On Jun 8, 11:23 pm, "Leslie P. Polzer" <[email protected]>
wrote:
> Chris Hallwright wrote:
> > After a bit of experimentation, and with only limited knowledge of the
> > internals of weblocks, clsql, and elephant, I'm hitting obstacles that
> > are preventing me from combining the demos as I'd hoped.  By combining
> > the demos, I meant to only have changes between versions in the stores
> > code.
>
> Yes, that would be best.
>
> > Within weblocks-demo I looked into combining the scratch/session and
> > prevalence persistence stores in a smooth way - i.e. without the
> > current sandbox-store macro dotted through the code, and without
> > changing internals of weblocks memory and/or prevalence store.  No
> > obvious way - if *default-store* could act like the (sandbox-store)
> > macro at run time, I could have done it, but symbols and macros aren't
> > interchangeable that way - would need a *special* variable form of
> > symbol-macrolet or something like that.
>
> You could use DEFINE-SYMBOL-MACRO, but I still think the right way would
> be changing the memory store to be more flexible.

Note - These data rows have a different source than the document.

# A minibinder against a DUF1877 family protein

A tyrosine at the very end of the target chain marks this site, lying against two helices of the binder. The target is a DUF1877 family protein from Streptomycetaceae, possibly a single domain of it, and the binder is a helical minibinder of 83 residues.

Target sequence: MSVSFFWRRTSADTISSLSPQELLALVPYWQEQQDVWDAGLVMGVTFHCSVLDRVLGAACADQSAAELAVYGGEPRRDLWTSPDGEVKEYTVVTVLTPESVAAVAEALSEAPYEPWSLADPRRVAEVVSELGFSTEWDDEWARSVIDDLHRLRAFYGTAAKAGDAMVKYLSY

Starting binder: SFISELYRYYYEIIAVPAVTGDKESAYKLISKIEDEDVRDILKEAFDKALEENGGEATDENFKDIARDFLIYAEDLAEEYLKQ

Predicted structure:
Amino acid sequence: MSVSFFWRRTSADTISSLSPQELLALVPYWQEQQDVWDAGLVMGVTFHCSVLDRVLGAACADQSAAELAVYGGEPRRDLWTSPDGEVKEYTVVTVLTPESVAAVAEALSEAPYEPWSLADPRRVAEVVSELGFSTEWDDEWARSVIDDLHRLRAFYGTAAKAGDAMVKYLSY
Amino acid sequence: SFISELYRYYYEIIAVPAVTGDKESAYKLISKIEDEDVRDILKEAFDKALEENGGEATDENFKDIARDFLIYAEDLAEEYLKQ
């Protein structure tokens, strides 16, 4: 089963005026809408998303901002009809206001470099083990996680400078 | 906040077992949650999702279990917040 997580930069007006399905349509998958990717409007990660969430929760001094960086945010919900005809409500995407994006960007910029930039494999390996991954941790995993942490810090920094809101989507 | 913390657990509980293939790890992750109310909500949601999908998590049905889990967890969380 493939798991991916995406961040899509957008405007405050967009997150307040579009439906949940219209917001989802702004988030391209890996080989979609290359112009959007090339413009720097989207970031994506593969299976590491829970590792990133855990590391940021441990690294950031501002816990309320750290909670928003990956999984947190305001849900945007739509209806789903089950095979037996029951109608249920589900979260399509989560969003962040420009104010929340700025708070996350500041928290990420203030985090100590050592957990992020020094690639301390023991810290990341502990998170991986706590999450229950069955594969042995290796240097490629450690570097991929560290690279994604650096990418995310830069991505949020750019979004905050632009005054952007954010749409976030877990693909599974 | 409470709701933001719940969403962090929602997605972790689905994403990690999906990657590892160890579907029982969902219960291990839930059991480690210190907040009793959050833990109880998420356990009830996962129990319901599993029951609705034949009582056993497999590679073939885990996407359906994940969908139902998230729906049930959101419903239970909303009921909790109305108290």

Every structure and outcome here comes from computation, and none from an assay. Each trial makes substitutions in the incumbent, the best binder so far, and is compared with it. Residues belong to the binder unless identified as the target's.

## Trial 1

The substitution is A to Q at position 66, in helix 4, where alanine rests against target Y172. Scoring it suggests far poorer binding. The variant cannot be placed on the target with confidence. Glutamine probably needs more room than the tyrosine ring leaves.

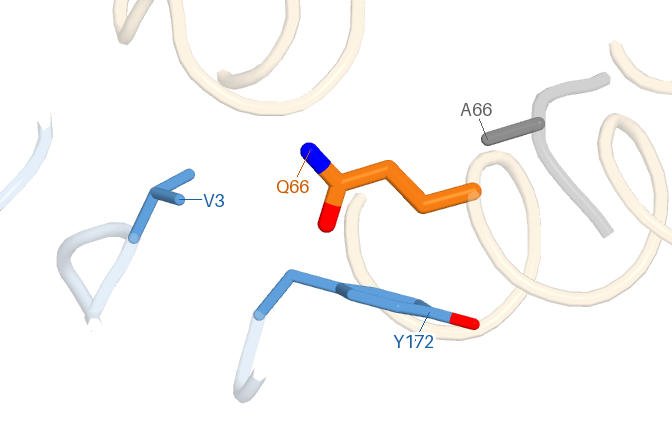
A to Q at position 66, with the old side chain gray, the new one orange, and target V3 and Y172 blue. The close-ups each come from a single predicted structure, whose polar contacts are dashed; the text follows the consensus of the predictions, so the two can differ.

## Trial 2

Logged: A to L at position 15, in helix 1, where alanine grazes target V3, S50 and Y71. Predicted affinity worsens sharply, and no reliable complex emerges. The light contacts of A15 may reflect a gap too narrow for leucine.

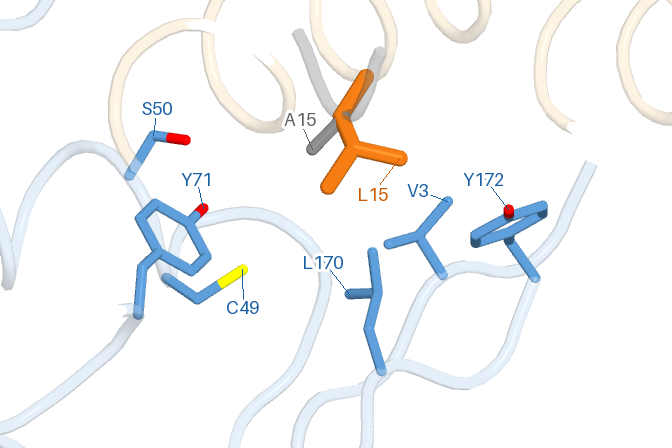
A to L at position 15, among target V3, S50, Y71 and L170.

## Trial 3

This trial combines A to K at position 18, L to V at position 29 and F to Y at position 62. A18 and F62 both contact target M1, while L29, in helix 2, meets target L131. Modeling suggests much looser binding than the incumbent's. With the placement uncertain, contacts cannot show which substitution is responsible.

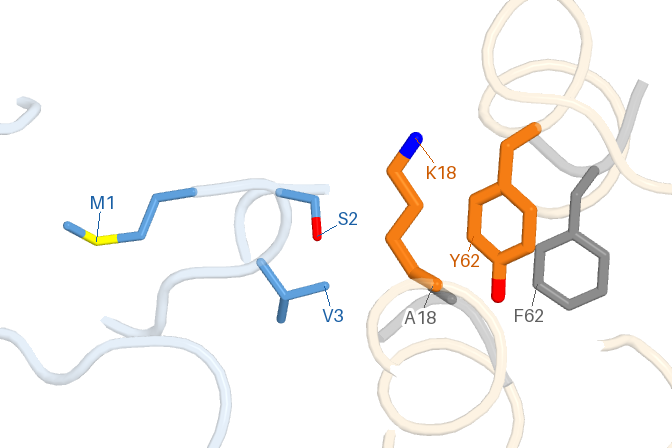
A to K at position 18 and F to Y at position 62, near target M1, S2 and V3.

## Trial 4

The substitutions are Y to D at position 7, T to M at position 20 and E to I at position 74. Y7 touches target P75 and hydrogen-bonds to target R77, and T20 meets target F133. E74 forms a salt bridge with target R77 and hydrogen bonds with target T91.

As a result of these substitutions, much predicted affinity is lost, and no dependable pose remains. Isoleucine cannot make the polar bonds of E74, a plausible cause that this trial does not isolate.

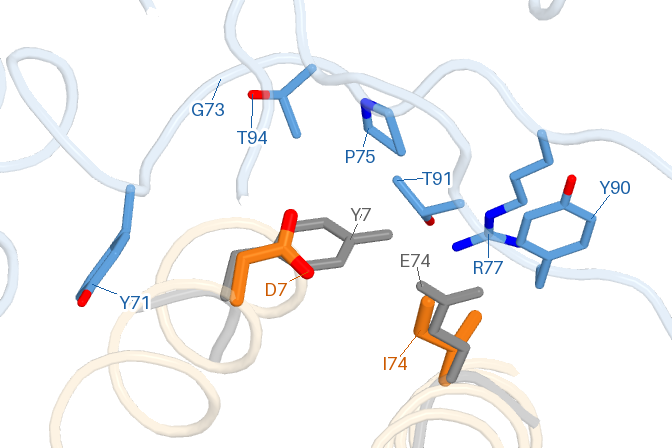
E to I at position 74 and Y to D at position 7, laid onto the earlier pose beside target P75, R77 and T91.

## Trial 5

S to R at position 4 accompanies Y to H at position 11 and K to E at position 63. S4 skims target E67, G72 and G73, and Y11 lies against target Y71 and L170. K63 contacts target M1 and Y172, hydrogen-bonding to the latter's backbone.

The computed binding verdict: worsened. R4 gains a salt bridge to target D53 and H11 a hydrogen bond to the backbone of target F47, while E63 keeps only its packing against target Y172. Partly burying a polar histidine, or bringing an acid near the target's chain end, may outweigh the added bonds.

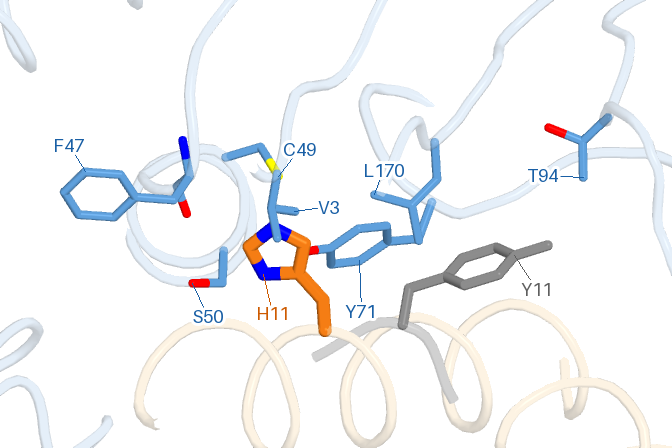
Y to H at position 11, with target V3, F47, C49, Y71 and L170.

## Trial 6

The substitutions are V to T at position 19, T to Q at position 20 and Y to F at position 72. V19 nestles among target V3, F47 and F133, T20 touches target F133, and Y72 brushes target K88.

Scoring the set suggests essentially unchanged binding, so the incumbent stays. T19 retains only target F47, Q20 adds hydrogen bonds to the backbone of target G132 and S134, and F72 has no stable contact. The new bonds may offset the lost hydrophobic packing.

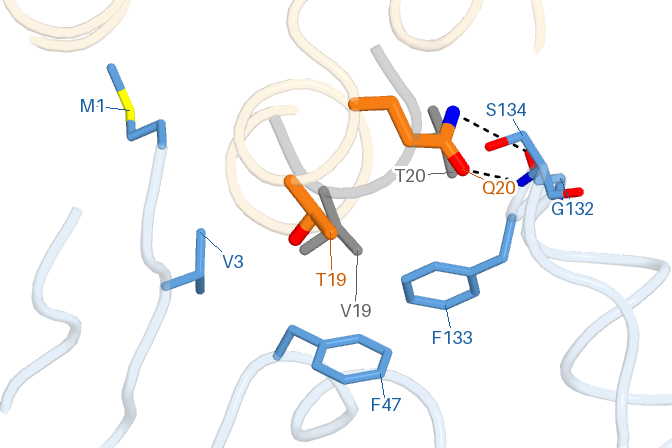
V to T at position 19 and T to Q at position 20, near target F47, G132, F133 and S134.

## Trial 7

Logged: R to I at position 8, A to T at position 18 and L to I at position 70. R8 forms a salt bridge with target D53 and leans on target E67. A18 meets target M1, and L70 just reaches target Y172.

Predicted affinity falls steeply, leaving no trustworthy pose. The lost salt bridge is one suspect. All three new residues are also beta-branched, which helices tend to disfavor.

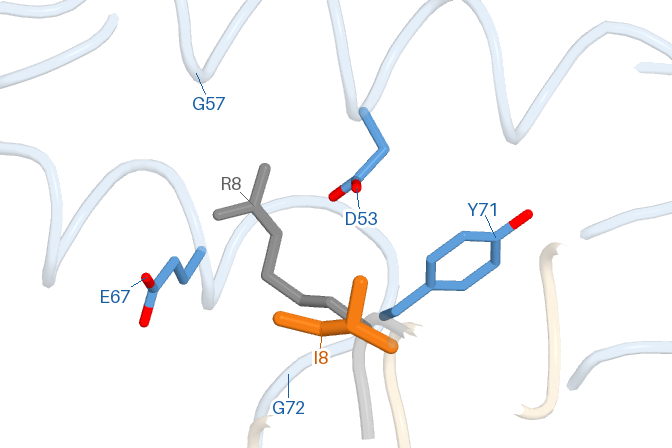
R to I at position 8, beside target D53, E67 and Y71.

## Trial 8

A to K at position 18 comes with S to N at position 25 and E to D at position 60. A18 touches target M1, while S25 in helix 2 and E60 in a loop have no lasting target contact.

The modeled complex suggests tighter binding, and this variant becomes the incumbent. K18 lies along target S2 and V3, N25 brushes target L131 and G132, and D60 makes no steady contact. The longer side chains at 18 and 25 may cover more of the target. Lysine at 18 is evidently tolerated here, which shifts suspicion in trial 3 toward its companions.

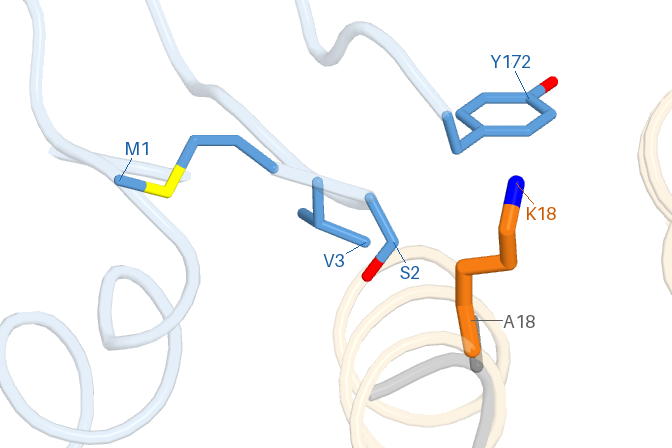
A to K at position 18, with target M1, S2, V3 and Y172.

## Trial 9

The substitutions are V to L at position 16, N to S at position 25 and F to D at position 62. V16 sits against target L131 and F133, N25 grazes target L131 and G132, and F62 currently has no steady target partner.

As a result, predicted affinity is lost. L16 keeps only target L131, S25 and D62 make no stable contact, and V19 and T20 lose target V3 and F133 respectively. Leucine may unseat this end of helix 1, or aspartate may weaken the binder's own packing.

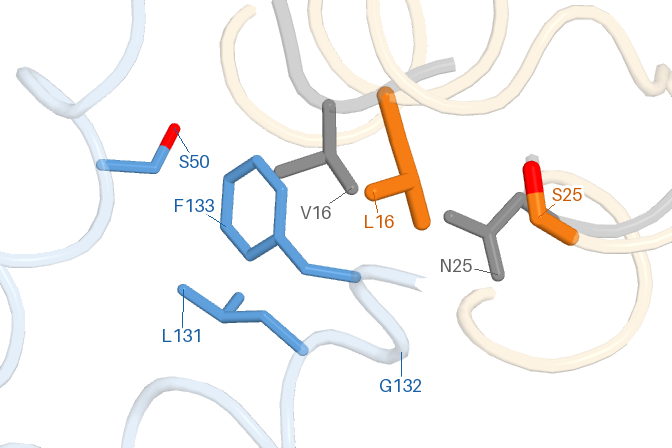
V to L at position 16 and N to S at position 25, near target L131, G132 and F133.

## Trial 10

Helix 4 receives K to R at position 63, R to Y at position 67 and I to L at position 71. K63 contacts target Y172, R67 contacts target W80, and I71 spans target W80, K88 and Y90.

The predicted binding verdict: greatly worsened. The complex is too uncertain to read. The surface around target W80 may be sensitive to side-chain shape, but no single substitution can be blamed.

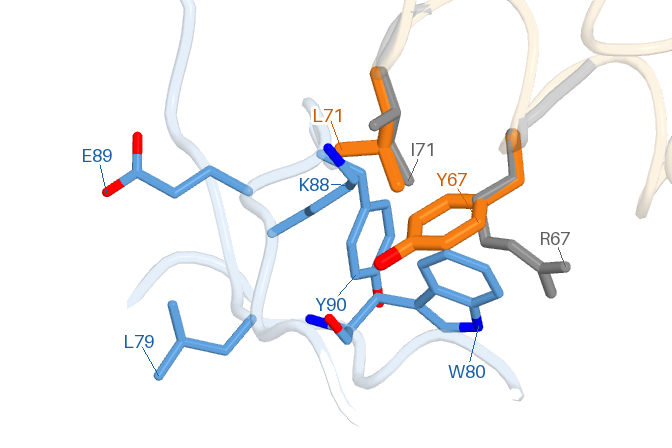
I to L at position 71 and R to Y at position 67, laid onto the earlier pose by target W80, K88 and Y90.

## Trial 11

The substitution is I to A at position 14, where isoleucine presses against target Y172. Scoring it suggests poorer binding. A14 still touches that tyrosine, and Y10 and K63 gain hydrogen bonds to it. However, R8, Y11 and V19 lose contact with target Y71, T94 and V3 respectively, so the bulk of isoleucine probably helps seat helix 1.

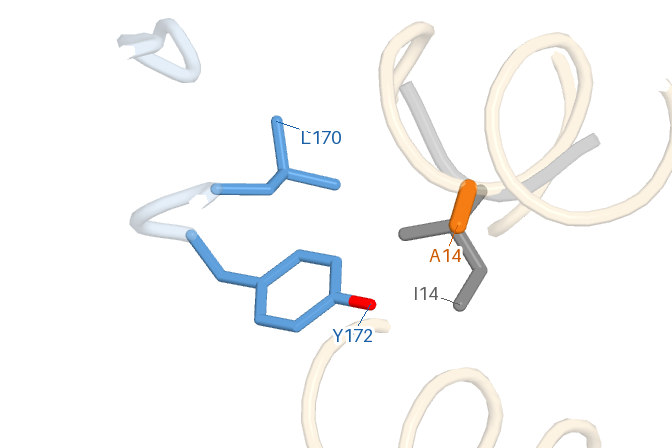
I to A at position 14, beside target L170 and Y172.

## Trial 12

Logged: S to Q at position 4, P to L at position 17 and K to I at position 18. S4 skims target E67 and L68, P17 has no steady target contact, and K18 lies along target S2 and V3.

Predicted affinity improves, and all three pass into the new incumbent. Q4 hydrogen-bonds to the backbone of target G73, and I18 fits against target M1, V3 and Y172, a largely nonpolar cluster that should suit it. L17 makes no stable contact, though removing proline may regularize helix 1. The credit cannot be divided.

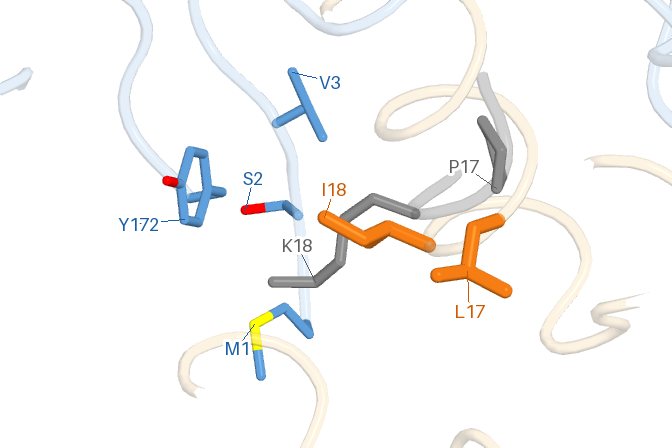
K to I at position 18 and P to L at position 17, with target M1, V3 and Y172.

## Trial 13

OK, I might try DEFINE-SYMBOL-MACRO first.  I didn't know about it, as
have based my lisp knowledge on CLTL2 - it's not in there!
>
> > I also tried using CLSQL's inheritance features (i.e. def-view-class
> > with superclasses) with PostgreSQL which also boasts some inheritance
> > capabilities, to reproduce the model structure of weblocks-demo
> > including the person superclass, instead of dropping person altogether
> > and merging its slots into employee as the CLSQL and Elephant versions
> > of the demo do.
>
> I wonder why the Elephant demo does that, since it works just fine
> with inheritance.

The demo may have just started as a clone of the CLSQL demo I guess.
I think the Elephant demo should be able to use inheritance - more
exploration to come.

> > I found that using (def-view-class employee
> > (person) ...)  simply caused PostgreSQL to repeat the inherited person
> > slots/columns in the employee table without using any of PostgreSQL's
> > table inheritance features at all.
>
> Yes, you'd need to write a special Postgres-OO backend to take advantage
> of these features.
>
Certainly with CLSQL - haven't yet tried Elephant's postmodern
interface: it could well work better as it was purpose-built for
PostgreSQL.

> > I think Elephant would fare better, but with complexities in
> > querying.  This thread:
> >http://groups.google.com/group/weblocks/browse_thread/thread/4a264044...
> > shows that Ian Eslick has already explored portable models and stores
> > - I understand that he concluded what I'm seeing too: that you really
> > need to tailor the model for the data store in weblocks.
>
> I concur to the overall opinion but also think that merging the
> Sandbox/Memory, Prevalence and Elephant demos is quite feasible
> and would benefit our store abstraction layer design.
>
> CLSQL is a special case because SQL maps so poorly to object
> orientation, so a separate demo for it is suitable.
>
Agreed - would propose limiting the CLSQL demo to MySQL in the
examples, and use Elephant with PostgreSQL and its other back end
stores as earlier suggested.

> > It looks to me as though Elephant with various persistence back-end
> > stores is the most promising general-purpose data API for weblocks
> > object creation, but it would need more time spent on the object
> > manipulation side to round out its usefulness for querying in
> > weblocks.
>
> Yes, for example you can't easily sort on or query slots that are not
> indexed. But this can be done in memory as a first step.
>
OK, that makes sense until weblocks-elephant develops further.